**Problem statement**
Everything from the line containing "Q: Do aspartate" to the last line of the listing below, inclusive, is what you should output, exactly as it appears.

**Entries supplied**
++++++++++++++++++++

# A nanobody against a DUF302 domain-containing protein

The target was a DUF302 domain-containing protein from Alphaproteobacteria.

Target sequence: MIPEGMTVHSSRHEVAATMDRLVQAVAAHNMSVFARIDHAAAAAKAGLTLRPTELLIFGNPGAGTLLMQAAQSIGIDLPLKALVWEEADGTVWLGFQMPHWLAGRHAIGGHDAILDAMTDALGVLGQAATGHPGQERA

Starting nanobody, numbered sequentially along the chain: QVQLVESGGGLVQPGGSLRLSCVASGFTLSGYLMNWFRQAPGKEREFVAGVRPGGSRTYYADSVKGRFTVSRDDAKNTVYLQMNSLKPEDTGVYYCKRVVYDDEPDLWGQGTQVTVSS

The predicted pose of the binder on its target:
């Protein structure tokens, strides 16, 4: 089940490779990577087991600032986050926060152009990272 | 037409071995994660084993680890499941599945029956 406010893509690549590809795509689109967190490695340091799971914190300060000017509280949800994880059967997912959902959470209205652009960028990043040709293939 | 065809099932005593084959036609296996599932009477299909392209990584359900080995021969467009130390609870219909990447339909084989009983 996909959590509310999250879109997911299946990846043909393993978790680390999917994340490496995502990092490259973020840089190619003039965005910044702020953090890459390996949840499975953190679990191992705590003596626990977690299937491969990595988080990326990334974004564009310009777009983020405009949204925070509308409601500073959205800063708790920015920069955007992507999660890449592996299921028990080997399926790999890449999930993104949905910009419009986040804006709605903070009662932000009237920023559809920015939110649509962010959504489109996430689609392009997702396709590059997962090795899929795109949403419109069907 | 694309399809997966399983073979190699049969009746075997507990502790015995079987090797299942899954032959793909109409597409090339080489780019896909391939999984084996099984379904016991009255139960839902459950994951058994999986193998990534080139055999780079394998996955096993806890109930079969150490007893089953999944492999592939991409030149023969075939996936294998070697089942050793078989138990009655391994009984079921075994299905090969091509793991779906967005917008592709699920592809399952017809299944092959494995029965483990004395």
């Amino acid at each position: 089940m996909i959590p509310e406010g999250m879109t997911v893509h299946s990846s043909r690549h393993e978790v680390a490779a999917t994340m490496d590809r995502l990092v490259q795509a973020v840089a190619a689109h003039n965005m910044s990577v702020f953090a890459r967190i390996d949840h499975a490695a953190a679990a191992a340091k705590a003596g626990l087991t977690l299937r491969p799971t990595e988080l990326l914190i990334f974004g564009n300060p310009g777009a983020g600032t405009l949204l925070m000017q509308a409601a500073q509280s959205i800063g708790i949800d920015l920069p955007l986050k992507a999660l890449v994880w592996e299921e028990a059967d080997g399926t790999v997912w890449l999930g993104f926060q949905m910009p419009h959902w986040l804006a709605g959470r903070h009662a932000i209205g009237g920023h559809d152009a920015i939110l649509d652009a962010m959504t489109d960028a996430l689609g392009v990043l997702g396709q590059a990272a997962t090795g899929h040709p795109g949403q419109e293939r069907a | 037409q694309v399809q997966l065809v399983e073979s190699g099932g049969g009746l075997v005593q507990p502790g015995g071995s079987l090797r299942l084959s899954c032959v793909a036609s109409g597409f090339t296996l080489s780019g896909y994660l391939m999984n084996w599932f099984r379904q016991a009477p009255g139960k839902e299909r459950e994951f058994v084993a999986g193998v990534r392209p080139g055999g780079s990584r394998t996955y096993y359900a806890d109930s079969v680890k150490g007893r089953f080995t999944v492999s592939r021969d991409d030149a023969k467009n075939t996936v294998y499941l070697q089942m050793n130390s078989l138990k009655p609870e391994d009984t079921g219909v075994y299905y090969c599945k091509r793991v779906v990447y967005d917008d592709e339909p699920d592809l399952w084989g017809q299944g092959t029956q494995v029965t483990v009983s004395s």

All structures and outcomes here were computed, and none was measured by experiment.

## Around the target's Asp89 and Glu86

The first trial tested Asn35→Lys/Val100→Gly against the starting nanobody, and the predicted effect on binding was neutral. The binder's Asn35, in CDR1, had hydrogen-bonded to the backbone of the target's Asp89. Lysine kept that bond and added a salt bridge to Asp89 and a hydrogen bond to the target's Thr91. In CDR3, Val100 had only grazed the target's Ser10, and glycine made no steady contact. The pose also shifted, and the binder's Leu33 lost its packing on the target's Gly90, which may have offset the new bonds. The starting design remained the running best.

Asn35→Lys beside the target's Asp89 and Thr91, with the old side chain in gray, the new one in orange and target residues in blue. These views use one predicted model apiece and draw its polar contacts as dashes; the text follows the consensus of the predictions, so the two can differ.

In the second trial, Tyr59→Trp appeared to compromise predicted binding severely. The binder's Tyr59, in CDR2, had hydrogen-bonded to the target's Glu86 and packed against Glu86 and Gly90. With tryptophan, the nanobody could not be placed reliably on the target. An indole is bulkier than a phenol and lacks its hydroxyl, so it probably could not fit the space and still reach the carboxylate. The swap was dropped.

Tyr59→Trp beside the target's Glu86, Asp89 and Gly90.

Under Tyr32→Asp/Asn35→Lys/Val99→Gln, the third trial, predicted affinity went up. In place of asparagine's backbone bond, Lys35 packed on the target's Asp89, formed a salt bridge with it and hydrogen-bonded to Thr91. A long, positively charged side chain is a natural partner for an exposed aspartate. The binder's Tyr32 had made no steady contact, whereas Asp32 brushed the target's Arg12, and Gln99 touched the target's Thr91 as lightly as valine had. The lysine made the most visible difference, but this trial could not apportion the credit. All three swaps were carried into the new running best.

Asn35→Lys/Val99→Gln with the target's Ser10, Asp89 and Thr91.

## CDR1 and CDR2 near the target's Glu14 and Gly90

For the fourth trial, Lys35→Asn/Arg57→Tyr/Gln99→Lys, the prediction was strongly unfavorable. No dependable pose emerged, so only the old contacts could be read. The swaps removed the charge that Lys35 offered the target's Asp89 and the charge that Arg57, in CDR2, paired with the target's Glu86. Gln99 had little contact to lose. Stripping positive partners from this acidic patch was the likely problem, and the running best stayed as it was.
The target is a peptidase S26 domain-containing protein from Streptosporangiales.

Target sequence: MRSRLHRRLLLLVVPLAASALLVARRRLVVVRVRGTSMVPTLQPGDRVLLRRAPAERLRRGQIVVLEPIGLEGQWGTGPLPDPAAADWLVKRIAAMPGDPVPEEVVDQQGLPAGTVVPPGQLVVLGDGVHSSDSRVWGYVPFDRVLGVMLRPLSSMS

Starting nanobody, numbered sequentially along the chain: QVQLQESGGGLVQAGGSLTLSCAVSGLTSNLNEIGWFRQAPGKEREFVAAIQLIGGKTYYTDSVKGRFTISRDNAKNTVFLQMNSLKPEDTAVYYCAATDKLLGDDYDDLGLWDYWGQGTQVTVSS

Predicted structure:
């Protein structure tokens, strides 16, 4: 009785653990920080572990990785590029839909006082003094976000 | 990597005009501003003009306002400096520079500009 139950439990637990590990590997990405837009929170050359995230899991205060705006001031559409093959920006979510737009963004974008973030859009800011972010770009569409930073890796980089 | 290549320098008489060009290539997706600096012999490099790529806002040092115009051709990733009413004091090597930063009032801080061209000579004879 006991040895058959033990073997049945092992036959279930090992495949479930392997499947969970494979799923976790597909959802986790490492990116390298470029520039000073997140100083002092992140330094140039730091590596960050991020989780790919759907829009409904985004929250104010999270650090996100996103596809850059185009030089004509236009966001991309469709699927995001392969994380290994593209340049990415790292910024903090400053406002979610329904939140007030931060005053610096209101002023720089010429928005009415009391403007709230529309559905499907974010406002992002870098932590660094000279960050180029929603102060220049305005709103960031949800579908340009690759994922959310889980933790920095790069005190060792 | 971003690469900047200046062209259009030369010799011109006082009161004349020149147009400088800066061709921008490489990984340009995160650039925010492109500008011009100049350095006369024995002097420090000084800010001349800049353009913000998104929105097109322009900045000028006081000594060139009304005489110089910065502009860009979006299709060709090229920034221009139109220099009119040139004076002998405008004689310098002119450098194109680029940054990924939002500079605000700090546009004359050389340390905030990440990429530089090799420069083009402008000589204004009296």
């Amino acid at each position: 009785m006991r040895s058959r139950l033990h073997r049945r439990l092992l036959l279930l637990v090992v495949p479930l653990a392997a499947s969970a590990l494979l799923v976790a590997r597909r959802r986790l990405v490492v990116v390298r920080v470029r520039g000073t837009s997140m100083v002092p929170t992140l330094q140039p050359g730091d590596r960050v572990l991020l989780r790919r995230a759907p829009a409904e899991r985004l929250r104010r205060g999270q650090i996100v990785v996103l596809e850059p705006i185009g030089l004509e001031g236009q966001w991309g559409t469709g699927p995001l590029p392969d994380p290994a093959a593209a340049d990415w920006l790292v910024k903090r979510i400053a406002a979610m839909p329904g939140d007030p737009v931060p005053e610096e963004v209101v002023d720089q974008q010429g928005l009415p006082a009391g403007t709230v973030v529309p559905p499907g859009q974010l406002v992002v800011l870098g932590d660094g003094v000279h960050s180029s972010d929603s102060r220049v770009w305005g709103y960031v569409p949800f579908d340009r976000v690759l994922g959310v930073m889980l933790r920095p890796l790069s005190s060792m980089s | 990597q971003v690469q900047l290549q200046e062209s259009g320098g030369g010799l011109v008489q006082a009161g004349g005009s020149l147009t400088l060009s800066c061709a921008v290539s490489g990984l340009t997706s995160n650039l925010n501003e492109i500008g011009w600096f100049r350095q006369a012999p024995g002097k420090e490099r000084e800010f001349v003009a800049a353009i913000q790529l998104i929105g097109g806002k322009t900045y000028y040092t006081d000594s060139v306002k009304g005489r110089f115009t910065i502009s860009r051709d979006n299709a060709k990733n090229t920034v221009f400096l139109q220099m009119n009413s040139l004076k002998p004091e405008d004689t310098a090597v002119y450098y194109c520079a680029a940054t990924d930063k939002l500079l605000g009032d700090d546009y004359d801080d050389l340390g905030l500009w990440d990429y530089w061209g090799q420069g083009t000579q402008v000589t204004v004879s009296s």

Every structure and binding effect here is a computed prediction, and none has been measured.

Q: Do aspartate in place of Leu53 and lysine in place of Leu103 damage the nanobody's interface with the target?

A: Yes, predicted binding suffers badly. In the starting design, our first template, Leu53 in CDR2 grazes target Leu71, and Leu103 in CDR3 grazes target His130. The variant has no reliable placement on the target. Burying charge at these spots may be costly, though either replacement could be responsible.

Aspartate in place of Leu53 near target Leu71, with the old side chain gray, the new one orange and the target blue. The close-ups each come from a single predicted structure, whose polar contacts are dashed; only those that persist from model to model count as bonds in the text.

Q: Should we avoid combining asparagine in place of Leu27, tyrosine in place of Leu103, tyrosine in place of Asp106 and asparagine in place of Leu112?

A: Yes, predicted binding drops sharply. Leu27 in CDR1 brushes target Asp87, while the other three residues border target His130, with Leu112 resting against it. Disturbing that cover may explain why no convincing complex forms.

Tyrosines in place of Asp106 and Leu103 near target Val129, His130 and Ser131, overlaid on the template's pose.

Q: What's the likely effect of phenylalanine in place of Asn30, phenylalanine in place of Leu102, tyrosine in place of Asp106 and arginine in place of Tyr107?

++++++++++++++++++++

**Solved exercise**
Q: Do aspartate in place of Leu53 and lysine in place of Leu103 damage the nanobody's interface with the target?

A: Yes, predicted binding suffers badly. In the starting design, our first template, Leu53 in CDR2 grazes target Leu71, and Leu103 in CDR3 grazes target His130. The variant has no reliable placement on the target. Burying charge at these spots may be costly, though either replacement could be responsible.

Aspartate in place of Leu53 near target Leu71, with the old side chain gray, the new one orange and the target blue. The close-ups each come from a single predicted structure, whose polar contacts are dashed; only those that persist from model to model count as bonds in the text.

Q: Should we avoid combining asparagine in place of Leu27, tyrosine in place of Leu103, tyrosine in place of Asp106 and asparagine in place of Leu112?

A: Yes, predicted binding drops sharply. Leu27 in CDR1 brushes target Asp87, while the other three residues border target His130, with Leu112 resting against it. Disturbing that cover may explain why no convincing complex forms.

Tyrosines in place of Asp106 and Leu103 near target Val129, His130 and Ser131, overlaid on the template's pose.

Q: What's the likely effect of phenylalanine in place of Asn30, phenylalanine in place of Leu102, tyrosine in place of Asp106 and arginine in place of Tyr107?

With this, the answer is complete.